In it, he talks about how he originally wanted the top-rated Marvel artist at the time, John Buscema, to draw the book, but after having to pay $150 an issue to Howard’s estate, Buscema was too pricy. Instead, he went cheap, and got stuck with a so-so artist, Barry Smith.

I was a little annoyed at first, because when I read Conan, Buscema was doing the art, and it is that style I most associate with the barbarian. I was fascinated by the history lesson, though, because I knew that Barry Smith would one day become Barry Windsor-Smith, who is a famous and amazingly talented comic artist.

Smith’s early work was a hackish imitation of Jack Kirby, who was the comic art icon of the time. I give props to Kirby for pioneering much of the art style that drives comics to this day, but personally, I don’t really dig his stuff.

Sacrilege, I know.

Anyway, over a few short issues, Smith’s own style develops, and it is an amazing thing to see. By the time he stopped drawing Conan, the apprentice had become the master. I was actually sorry when Buscema took over.

But I quickly got over it. Buscema, while not as detailed and inventive as Smith, is the artist whose style really represents Conan in my mind, and it made me feel like a kid again.

What’s interesting about John Buscema’s work, though, is that his penciling was very loose, leaving a lot of work for his inker. I get the impression that he left out a lot of backgrounds, and probably left several lines defining the characters that the inker needed to solidify while adding in all the depth and shading that bring out the art.
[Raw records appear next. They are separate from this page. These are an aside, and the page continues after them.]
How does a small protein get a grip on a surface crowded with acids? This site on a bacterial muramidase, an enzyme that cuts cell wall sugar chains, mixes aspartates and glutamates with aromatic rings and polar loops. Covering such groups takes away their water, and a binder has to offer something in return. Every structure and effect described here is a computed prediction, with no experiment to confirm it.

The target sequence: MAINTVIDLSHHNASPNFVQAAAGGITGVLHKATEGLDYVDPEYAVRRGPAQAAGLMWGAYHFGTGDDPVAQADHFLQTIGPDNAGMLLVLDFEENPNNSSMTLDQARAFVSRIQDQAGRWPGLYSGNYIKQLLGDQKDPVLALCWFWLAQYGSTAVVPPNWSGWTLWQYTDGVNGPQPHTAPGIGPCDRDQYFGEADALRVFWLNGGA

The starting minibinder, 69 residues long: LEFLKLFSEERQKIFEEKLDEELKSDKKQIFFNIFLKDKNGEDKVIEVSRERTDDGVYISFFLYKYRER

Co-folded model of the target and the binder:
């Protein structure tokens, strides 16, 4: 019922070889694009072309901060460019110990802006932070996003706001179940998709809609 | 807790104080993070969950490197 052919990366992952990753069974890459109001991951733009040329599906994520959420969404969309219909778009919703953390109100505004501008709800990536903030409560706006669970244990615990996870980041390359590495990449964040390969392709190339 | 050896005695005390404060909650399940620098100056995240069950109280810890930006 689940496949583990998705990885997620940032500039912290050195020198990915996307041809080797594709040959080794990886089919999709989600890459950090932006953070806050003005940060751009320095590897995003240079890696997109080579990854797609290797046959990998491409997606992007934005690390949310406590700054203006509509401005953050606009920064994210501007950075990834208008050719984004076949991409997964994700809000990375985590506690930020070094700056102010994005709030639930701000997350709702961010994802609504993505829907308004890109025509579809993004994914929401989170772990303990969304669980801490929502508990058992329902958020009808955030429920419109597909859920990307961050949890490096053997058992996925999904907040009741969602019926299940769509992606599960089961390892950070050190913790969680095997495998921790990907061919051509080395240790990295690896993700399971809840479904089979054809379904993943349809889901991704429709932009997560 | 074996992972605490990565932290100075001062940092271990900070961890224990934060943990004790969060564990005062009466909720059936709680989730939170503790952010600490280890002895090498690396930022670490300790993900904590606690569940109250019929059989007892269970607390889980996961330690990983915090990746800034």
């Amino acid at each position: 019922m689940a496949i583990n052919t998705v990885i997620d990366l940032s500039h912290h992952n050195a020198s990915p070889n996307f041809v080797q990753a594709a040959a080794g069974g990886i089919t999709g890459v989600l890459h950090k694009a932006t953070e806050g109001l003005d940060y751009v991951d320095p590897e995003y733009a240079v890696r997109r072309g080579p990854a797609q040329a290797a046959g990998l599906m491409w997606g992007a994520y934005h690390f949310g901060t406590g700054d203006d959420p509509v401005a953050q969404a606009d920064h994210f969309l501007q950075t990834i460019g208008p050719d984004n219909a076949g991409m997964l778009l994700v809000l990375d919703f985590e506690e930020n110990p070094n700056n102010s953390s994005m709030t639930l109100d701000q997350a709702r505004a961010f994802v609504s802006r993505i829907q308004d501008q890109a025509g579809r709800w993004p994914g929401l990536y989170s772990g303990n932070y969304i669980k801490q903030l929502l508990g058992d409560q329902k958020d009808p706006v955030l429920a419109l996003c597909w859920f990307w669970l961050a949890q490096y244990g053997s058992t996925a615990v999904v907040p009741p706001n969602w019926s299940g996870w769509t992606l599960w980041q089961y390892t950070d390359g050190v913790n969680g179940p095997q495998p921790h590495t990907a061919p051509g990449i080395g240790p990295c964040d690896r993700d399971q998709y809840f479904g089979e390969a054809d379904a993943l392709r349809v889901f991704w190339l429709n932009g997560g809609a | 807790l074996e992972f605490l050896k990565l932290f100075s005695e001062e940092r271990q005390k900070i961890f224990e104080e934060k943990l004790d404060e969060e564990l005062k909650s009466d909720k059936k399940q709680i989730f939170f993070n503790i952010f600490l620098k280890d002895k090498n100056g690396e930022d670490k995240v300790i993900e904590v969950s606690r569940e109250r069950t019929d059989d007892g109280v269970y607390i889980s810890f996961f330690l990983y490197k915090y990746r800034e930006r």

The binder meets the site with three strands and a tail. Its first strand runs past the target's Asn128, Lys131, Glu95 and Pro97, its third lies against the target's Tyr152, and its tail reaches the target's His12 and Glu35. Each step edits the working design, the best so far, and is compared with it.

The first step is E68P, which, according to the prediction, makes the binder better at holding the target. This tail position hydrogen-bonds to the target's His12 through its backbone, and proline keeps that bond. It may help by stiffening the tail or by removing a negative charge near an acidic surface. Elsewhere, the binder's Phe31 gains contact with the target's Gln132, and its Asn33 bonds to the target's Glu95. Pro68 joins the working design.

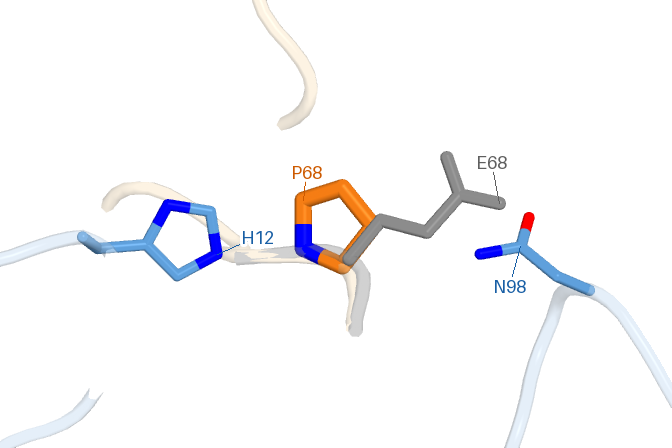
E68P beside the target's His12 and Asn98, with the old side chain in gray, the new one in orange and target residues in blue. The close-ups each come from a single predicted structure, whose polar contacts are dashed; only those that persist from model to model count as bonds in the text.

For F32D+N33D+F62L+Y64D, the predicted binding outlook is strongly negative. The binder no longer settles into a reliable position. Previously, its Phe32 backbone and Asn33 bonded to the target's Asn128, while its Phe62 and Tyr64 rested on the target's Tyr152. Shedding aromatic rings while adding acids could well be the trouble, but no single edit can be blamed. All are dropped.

Inkers never get proper cred. I’ve always said it. That job is fucking hard, and thankless. The penciler almost always gets full art credit; the inker might as well be the letterer (another hard and thankless job).

One time, The Pickytarian and I went to the Museum of Cartoon art, where John Byrne and Terry Austin were answering questions. Terry was John’s inker on his X-Men run, which was what he was most famous for at the time. No one had any questions for Terry, and it made me feel bad. So I raised my hand and asked him, “Does it bother you that John gets billing as the ‘artist’ on the book, while you are just credited as ‘inker’?” This was something John Byrne always did that pissed me off.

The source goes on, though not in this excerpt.